▸ **WHAT TO WORK ON**
In your reply, restate all of the records below word for word.

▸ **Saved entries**
○ ○ ○ ○ ○ ○ ○

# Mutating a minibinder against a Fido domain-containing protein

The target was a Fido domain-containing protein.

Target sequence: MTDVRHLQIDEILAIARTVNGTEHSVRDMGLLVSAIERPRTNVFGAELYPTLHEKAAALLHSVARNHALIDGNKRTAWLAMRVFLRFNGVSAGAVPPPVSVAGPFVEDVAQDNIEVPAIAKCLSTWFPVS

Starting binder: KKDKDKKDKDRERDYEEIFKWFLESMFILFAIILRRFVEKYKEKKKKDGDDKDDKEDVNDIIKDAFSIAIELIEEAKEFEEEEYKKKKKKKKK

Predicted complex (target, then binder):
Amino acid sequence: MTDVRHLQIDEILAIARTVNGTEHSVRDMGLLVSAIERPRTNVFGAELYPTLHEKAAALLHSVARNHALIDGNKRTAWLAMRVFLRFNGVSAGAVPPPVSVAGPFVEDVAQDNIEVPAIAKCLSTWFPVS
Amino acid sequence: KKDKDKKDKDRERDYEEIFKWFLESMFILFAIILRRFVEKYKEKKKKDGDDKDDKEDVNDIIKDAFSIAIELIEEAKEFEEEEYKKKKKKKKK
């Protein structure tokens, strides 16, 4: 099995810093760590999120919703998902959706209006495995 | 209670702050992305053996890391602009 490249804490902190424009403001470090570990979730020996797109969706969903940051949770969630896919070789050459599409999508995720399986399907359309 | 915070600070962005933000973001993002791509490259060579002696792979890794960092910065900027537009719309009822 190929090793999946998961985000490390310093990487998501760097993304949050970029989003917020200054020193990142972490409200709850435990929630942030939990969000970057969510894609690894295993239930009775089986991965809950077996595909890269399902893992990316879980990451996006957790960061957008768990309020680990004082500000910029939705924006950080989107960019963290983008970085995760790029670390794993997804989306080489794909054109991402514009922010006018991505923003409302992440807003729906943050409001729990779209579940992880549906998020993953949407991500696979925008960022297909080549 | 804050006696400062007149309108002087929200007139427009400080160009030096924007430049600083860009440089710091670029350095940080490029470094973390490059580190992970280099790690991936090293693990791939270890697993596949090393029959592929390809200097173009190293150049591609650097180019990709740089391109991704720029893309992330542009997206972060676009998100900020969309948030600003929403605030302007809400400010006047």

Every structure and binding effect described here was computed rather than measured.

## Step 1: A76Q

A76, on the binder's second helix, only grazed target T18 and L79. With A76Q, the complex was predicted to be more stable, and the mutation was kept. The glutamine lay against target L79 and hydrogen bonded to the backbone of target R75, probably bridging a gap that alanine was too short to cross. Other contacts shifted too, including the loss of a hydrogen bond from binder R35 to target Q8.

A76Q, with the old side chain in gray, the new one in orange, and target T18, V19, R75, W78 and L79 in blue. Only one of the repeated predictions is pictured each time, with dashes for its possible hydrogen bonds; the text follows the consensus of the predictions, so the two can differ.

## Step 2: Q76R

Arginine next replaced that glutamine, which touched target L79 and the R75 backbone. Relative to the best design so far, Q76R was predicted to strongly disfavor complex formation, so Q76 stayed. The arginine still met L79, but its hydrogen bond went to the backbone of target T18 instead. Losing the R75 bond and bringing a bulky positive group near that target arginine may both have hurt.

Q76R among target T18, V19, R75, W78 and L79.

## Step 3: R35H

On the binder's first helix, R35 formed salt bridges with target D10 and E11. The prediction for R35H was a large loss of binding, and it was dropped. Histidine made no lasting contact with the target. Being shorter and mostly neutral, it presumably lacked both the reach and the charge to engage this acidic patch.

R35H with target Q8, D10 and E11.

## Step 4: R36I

○ ○ ○ ○ ○ ○ ○

▸ **FINISHED TASK**
# Mutating a minibinder against a Fido domain-containing protein

The target was a Fido domain-containing protein.

Target sequence: MTDVRHLQIDEILAIARTVNGTEHSVRDMGLLVSAIERPRTNVFGAELYPTLHEKAAALLHSVARNHALIDGNKRTAWLAMRVFLRFNGVSAGAVPPPVSVAGPFVEDVAQDNIEVPAIAKCLSTWFPVS

Starting binder: KKDKDKKDKDRERDYEEIFKWFLESMFILFAIILRRFVEKYKEKKKKDGDDKDDKEDVNDIIKDAFSIAIELIEEAKEFEEEEYKKKKKKKKK

Predicted complex (target, then binder):
Amino acid sequence: MTDVRHLQIDEILAIARTVNGTEHSVRDMGLLVSAIERPRTNVFGAELYPTLHEKAAALLHSVARNHALIDGNKRTAWLAMRVFLRFNGVSAGAVPPPVSVAGPFVEDVAQDNIEVPAIAKCLSTWFPVS
Amino acid sequence: KKDKDKKDKDRERDYEEIFKWFLESMFILFAIILRRFVEKYKEKKKKDGDDKDDKEDVNDIIKDAFSIAIELIEEAKEFEEEEYKKKKKKKKK
């Protein structure tokens, strides 16, 4: 099995810093760590999120919703998902959706209006495995 | 209670702050992305053996890391602009 490249804490902190424009403001470090570990979730020996797109969706969903940051949770969630896919070789050459599409999508995720399986399907359309 | 915070600070962005933000973001993002791509490259060579002696792979890794960092910065900027537009719309009822 190929090793999946998961985000490390310093990487998501760097993304949050970029989003917020200054020193990142972490409200709850435990929630942030939990969000970057969510894609690894295993239930009775089986991965809950077996595909890269399902893992990316879980990451996006957790960061957008768990309020680990004082500000910029939705924006950080989107960019963290983008970085995760790029670390794993997804989306080489794909054109991402514009922010006018991505923003409302992440807003729906943050409001729990779209579940992880549906998020993953949407991500696979925008960022297909080549 | 804050006696400062007149309108002087929200007139427009400080160009030096924007430049600083860009440089710091670029350095940080490029470094973390490059580190992970280099790690991936090293693990791939270890697993596949090393029959592929390809200097173009190293150049591609650097180019990709740089391109991704720029893309992330542009997206972060676009998100900020969309948030600003929403605030302007809400400010006047």

Every structure and binding effect described here was computed rather than measured.

## Step 1: A76Q

A76, on the binder's second helix, only grazed target T18 and L79. With A76Q, the complex was predicted to be more stable, and the mutation was kept. The glutamine lay against target L79 and hydrogen bonded to the backbone of target R75, probably bridging a gap that alanine was too short to cross. Other contacts shifted too, including the loss of a hydrogen bond from binder R35 to target Q8.

A76Q, with the old side chain in gray, the new one in orange, and target T18, V19, R75, W78 and L79 in blue. Only one of the repeated predictions is pictured each time, with dashes for its possible hydrogen bonds; the text follows the consensus of the predictions, so the two can differ.

## Step 2: Q76R

Arginine next replaced that glutamine, which touched target L79 and the R75 backbone. Relative to the best design so far, Q76R was predicted to strongly disfavor complex formation, so Q76 stayed. The arginine still met L79, but its hydrogen bond went to the backbone of target T18 instead. Losing the R75 bond and bringing a bulky positive group near that target arginine may both have hurt.

Q76R among target T18, V19, R75, W78 and L79.

## Step 3: R35H

On the binder's first helix, R35 formed salt bridges with target D10 and E11. The prediction for R35H was a large loss of binding, and it was dropped. Histidine made no lasting contact with the target. Being shorter and mostly neutral, it presumably lacked both the reach and the charge to engage this acidic patch.

R35H with target Q8, D10 and E11.

## Step 4: R36I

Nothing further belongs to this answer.